> RECORD EXCERPTS:
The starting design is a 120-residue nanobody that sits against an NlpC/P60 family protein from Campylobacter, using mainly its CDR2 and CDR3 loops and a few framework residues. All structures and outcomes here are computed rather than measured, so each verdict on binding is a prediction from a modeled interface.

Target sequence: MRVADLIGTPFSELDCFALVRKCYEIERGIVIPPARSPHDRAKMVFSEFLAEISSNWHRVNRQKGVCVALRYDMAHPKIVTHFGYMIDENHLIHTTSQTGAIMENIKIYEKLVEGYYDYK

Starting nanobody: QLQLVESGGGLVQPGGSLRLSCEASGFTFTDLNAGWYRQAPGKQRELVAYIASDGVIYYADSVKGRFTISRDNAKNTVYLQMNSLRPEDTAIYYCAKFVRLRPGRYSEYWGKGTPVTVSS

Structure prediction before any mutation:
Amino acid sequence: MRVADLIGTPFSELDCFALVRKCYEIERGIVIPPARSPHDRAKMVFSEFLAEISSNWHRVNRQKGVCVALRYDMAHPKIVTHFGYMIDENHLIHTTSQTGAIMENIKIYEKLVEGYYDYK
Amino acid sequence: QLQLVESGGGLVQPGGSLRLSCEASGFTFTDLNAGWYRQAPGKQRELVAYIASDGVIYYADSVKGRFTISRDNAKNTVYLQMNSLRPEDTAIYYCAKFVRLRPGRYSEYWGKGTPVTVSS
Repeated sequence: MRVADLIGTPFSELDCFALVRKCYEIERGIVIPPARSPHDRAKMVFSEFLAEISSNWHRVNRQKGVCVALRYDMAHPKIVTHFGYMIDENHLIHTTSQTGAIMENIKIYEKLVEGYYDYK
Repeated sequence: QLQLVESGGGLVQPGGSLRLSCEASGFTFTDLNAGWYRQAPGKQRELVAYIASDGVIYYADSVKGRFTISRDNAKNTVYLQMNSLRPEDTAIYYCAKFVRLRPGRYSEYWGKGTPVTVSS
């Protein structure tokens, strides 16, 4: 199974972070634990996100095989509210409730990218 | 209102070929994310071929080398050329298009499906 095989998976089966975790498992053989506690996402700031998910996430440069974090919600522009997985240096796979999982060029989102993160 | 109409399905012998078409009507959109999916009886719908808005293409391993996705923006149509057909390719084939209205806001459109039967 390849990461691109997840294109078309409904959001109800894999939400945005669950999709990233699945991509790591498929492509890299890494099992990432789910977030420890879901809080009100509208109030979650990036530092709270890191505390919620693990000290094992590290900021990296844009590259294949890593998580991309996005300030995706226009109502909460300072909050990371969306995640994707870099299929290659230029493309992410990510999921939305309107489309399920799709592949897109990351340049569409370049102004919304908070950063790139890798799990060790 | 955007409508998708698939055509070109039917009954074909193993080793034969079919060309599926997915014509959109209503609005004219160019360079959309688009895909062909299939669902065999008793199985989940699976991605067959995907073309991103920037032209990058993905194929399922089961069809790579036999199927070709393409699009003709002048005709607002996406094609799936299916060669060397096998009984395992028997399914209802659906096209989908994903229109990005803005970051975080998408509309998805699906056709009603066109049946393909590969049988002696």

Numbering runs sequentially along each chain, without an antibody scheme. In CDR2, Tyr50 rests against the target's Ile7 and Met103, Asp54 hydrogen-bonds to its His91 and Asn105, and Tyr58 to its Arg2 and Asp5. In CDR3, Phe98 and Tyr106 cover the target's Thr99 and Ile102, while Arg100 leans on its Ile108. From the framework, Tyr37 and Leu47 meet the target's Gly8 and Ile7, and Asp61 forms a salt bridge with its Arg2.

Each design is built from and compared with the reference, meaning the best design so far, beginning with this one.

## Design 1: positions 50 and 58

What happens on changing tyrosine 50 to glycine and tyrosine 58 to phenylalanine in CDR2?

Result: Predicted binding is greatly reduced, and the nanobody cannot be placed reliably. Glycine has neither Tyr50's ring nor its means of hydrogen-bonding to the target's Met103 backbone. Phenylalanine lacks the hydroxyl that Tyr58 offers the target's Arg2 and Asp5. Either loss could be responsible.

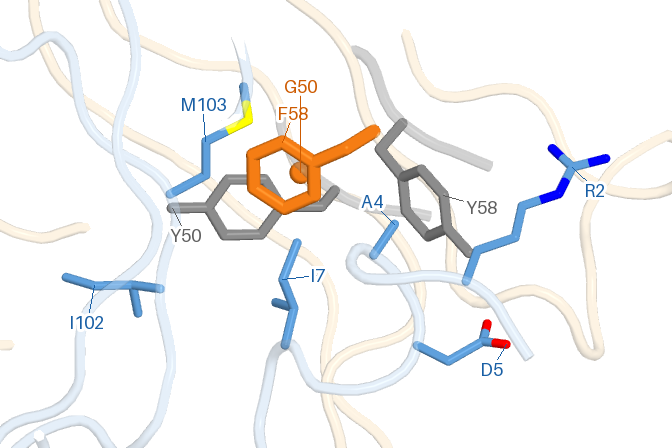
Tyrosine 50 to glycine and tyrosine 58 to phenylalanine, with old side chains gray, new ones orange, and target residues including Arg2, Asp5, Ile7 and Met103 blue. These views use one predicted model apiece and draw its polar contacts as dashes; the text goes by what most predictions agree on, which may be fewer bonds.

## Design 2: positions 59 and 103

> WORK ORDER:
Gather all lines from the records above in which "Amino" appears.

> COMPLETED TASK:
Amino acid sequence: MRVADLIGTPFSELDCFALVRKCYEIERGIVIPPARSPHDRAKMVFSEFLAEISSNWHRVNRQKGVCVALRYDMAHPKIVTHFGYMIDENHLIHTTSQTGAIMENIKIYEKLVEGYYDYK
Amino acid sequence: QLQLVESGGGLVQPGGSLRLSCEASGFTFTDLNAGWYRQAPGKQRELVAYIASDGVIYYADSVKGRFTISRDNAKNTVYLQMNSLRPEDTAIYYCAKFVRLRPGRYSEYWGKGTPVTVSS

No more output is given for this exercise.